Members of MARB, a state agency that offers the city financial aid in return for some state control over the city’s overall finances and decision-making, have in previous budget cycles criticized actions and proposals of the city for the financial perspective and considered to tighten the reins on the city over time instead of loosening them.
But Bureau of Policy and Management delegate Kimberly Kennison noted this week that the budget the city passed contains MARB’s biggest recommendations: prepare a mitigation plan to demonstrate financial sustainability without federal relief for COVID-19 and increasing the city’s contribution to the Allingtown Fire District. pension funds.
MARB board member Mark Waxenberg asked the city to explain its health insurance plans for city employees and retirees. City finance director Frank Cieplinski responded that the city is using a high deductible plan but intends to switch to the state partnership plan; retirees benefit from the same health insurance as before.

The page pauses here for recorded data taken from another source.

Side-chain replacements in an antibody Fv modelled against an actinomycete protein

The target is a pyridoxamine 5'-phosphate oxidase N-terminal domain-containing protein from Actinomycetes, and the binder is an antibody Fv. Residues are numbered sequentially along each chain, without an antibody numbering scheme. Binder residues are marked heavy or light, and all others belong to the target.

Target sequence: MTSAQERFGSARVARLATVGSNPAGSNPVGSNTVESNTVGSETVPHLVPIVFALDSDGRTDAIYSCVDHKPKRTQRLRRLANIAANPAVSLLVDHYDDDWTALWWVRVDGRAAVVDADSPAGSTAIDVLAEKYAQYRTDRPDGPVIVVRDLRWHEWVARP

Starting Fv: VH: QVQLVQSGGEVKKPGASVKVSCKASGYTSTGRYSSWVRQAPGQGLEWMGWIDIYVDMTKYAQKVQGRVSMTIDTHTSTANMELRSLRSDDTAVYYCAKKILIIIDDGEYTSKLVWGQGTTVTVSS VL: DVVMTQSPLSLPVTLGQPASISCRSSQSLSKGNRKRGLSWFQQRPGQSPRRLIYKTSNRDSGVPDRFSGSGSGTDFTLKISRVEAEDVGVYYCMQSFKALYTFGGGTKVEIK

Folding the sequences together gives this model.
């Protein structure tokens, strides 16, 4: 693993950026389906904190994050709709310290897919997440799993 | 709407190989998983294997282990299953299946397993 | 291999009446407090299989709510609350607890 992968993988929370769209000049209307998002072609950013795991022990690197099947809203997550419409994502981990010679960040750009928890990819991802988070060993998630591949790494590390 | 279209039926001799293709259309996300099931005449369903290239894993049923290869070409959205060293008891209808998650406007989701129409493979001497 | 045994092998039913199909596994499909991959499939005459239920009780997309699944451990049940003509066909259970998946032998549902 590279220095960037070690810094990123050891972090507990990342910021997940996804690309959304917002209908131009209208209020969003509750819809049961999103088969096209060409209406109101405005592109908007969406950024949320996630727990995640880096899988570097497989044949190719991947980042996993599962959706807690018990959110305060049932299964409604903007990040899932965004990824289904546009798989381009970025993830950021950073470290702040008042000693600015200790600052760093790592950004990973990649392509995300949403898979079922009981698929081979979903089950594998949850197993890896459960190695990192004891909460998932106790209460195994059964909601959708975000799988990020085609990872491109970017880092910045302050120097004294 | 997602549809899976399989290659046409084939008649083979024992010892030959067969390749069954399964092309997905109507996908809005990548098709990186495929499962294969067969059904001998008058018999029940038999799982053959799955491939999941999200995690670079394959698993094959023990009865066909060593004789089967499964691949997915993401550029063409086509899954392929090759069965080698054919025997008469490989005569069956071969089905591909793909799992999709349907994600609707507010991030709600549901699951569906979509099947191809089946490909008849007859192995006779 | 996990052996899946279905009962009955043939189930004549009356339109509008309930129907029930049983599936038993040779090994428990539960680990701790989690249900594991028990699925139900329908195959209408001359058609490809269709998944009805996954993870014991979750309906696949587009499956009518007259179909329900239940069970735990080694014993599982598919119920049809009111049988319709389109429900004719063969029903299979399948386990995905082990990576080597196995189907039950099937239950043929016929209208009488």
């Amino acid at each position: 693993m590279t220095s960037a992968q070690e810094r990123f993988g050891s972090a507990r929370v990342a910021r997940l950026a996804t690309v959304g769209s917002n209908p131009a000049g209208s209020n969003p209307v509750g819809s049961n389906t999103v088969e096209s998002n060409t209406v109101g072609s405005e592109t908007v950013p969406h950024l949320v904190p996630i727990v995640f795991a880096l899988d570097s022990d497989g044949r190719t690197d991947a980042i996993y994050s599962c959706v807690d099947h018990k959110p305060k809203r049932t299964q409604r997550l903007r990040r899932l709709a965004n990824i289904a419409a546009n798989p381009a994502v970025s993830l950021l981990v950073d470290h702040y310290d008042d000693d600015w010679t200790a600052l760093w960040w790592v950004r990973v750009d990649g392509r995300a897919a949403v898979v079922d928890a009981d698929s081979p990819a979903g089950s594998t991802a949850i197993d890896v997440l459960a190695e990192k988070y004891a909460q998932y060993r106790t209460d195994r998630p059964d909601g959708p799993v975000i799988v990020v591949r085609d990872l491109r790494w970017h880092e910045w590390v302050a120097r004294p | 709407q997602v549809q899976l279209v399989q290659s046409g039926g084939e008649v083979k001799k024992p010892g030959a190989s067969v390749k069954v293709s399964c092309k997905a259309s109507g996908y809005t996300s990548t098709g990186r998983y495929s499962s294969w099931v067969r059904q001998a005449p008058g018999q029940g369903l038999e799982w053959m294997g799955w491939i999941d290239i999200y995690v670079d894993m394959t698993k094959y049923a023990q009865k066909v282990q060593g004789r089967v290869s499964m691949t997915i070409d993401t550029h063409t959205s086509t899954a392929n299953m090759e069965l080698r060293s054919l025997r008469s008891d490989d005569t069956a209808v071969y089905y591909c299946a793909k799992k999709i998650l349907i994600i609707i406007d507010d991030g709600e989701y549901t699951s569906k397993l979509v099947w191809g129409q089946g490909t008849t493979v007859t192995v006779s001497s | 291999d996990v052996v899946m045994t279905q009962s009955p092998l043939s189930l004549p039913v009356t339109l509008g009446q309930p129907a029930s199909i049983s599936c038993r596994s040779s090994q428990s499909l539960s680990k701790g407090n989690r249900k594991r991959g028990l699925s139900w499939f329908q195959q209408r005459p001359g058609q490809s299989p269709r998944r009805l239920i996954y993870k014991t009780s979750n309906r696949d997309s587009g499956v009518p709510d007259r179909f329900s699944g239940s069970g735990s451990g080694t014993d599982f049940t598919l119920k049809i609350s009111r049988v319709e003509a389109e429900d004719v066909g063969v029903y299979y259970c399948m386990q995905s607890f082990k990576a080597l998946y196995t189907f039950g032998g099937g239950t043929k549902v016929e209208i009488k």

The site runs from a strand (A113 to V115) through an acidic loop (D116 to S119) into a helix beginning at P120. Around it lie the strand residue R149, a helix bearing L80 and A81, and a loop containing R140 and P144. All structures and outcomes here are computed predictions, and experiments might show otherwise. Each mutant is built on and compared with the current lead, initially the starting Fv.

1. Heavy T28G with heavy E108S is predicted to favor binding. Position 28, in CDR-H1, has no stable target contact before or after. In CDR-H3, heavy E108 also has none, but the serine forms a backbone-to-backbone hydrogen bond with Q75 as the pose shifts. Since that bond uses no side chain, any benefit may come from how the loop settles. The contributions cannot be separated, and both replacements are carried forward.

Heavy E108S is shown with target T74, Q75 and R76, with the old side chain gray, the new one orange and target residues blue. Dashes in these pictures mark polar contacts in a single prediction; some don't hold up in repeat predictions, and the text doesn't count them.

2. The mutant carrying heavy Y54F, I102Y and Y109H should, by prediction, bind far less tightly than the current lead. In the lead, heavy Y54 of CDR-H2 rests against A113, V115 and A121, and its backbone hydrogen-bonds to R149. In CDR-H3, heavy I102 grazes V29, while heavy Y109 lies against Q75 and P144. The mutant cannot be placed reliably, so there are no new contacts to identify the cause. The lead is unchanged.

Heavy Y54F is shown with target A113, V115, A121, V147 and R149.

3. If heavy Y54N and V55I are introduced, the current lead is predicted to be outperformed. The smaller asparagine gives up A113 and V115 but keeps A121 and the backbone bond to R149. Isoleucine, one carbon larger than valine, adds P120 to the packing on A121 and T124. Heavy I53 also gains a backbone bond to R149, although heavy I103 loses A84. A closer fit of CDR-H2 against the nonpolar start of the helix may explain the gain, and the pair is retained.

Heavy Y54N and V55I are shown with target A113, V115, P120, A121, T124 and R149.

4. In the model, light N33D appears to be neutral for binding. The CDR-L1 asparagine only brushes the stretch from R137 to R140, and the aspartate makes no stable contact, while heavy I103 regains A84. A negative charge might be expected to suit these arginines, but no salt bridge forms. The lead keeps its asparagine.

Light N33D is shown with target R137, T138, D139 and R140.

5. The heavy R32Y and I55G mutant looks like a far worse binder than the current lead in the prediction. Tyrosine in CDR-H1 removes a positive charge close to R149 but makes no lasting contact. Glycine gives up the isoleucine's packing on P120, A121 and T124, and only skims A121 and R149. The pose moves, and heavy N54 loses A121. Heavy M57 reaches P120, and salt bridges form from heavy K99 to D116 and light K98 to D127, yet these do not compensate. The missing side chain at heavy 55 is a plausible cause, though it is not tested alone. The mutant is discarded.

There were no more questions asked and MARB board members unanimously approved the budget, subject to MARB approval of a five-year financial plan for the city.
This five-year plan will be submitted to a subcommittee on May 25.
“I think we’ll get there with the five-year plan,” Rossi said.
Ahead of the vote, a West Haven resident who identified himself only by first name called to the meeting to urge the MARB to reject the budget. He said the city’s reliance on federal aid to support things like wage increases means the balance is not being properly balanced.
According to the chairman of the city council, Ron Quagliani, the city’s tax rate under the budget approved by the council would be 34 mills; the tax rate for the Allingtown Fire Department would be 11.62 mills.